> _ASSIGNED TASK_
Only certain lines below are wanted: those starting at the line containing "Aspartate 38 to glutamate and" and ending at the line containing "Designing a minibinder", both included, each retyped exactly.

> _THE DATA_
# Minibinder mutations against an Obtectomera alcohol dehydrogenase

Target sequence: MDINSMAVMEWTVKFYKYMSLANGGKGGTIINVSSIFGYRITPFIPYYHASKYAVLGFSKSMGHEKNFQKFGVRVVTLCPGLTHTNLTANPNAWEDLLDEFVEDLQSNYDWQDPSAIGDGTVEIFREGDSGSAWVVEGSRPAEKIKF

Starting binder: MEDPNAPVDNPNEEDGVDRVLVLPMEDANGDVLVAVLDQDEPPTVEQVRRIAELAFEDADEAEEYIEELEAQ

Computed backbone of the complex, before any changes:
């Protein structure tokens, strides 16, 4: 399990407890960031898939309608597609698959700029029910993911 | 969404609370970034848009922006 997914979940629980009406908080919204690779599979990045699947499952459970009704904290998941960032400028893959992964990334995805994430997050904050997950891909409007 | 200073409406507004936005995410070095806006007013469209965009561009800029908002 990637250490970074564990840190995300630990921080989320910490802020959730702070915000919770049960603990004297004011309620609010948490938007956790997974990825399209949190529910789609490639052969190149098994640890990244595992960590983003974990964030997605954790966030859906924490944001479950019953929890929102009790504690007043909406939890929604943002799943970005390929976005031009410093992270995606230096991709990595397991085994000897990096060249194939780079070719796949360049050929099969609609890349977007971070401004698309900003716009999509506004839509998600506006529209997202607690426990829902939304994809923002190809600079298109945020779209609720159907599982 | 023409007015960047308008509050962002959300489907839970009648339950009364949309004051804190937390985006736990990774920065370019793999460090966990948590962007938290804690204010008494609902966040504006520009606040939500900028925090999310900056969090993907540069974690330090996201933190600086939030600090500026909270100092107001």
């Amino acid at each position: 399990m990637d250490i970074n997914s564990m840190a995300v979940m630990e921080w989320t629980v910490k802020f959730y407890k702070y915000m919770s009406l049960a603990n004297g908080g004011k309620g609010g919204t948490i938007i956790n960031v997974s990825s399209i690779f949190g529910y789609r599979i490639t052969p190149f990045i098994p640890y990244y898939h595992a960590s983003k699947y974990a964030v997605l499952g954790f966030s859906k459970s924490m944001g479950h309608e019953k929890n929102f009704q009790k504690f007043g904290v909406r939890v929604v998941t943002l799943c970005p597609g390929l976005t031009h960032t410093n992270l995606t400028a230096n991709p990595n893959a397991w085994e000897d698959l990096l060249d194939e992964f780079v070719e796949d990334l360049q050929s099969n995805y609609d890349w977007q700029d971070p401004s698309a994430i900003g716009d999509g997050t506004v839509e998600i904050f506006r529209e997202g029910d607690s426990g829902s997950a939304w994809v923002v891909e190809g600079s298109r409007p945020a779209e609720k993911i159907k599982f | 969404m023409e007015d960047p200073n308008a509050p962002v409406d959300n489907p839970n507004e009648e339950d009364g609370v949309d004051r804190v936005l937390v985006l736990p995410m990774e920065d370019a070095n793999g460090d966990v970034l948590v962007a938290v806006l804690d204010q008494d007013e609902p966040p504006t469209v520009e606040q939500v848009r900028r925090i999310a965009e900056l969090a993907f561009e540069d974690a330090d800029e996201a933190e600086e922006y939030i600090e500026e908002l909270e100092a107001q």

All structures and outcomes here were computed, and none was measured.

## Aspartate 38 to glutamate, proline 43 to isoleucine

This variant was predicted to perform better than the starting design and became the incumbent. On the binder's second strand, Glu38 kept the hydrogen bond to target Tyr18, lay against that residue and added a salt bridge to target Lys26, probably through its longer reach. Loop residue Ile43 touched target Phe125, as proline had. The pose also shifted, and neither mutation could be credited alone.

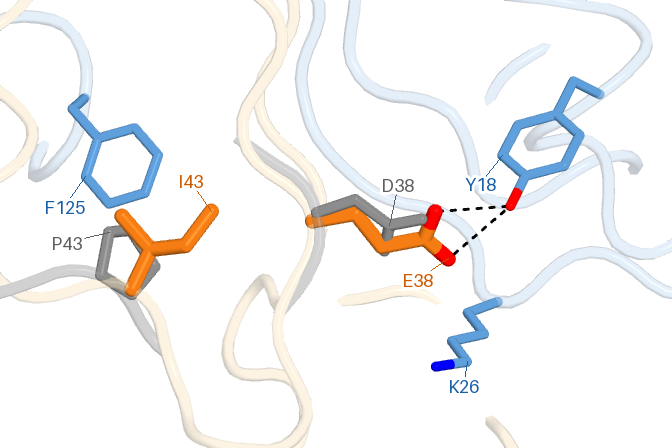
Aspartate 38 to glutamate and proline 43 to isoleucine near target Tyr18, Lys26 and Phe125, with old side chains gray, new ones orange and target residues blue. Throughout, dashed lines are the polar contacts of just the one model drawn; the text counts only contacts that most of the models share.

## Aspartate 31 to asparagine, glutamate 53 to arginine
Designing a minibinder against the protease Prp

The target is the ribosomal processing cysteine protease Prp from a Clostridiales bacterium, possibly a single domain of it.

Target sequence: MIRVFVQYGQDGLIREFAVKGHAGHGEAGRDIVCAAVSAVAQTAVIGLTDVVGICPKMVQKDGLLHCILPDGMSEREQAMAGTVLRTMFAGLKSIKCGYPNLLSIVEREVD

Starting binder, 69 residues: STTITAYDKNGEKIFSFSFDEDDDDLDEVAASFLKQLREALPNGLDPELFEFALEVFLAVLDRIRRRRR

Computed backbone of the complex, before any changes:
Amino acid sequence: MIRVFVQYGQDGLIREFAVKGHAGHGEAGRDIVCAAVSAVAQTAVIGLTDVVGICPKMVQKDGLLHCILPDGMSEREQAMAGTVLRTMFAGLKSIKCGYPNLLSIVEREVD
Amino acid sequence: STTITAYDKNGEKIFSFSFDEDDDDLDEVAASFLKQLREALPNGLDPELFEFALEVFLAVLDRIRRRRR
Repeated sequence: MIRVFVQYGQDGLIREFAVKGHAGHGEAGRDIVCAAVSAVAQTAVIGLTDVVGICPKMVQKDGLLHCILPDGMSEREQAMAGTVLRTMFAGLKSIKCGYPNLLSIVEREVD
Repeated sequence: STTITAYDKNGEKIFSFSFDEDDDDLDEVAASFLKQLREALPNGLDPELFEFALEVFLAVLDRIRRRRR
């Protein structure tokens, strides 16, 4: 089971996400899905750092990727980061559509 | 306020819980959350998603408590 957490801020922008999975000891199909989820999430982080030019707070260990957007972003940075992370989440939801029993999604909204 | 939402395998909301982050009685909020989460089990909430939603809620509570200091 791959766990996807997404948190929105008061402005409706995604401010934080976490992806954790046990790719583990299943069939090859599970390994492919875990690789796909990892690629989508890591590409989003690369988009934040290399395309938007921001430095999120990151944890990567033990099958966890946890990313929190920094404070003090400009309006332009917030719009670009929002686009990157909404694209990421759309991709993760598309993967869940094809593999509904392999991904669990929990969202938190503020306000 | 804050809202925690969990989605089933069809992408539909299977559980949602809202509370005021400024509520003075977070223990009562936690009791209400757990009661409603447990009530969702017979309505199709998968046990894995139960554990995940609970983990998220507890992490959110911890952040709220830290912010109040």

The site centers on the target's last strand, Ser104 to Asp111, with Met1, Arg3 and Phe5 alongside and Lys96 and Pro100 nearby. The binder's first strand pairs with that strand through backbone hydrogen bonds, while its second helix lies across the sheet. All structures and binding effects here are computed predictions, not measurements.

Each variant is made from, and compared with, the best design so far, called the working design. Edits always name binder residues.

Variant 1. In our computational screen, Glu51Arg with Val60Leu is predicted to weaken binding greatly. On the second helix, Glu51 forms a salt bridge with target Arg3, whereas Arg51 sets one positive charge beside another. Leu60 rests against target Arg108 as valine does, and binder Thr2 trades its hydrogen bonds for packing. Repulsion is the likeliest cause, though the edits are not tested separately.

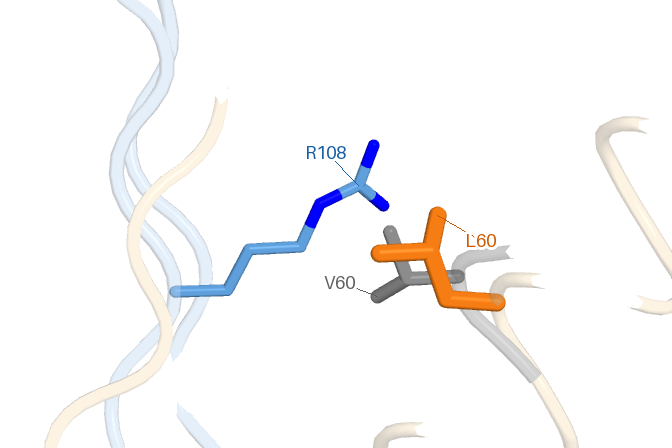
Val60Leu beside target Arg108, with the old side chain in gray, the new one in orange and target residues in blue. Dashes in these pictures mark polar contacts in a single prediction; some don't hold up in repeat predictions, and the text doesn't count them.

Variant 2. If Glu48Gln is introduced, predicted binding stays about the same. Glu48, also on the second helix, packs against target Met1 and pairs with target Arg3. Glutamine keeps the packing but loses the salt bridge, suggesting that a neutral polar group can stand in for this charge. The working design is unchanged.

> _REPLY TO THE EXERCISE_
Aspartate 38 to glutamate and proline 43 to isoleucine near target Tyr18, Lys26 and Phe125, with old side chains gray, new ones orange and target residues blue. Throughout, dashed lines are the polar contacts of just the one model drawn; the text counts only contacts that most of the models share.

## Aspartate 31 to asparagine, glutamate 53 to arginine
Designing a minibinder against the protease Prp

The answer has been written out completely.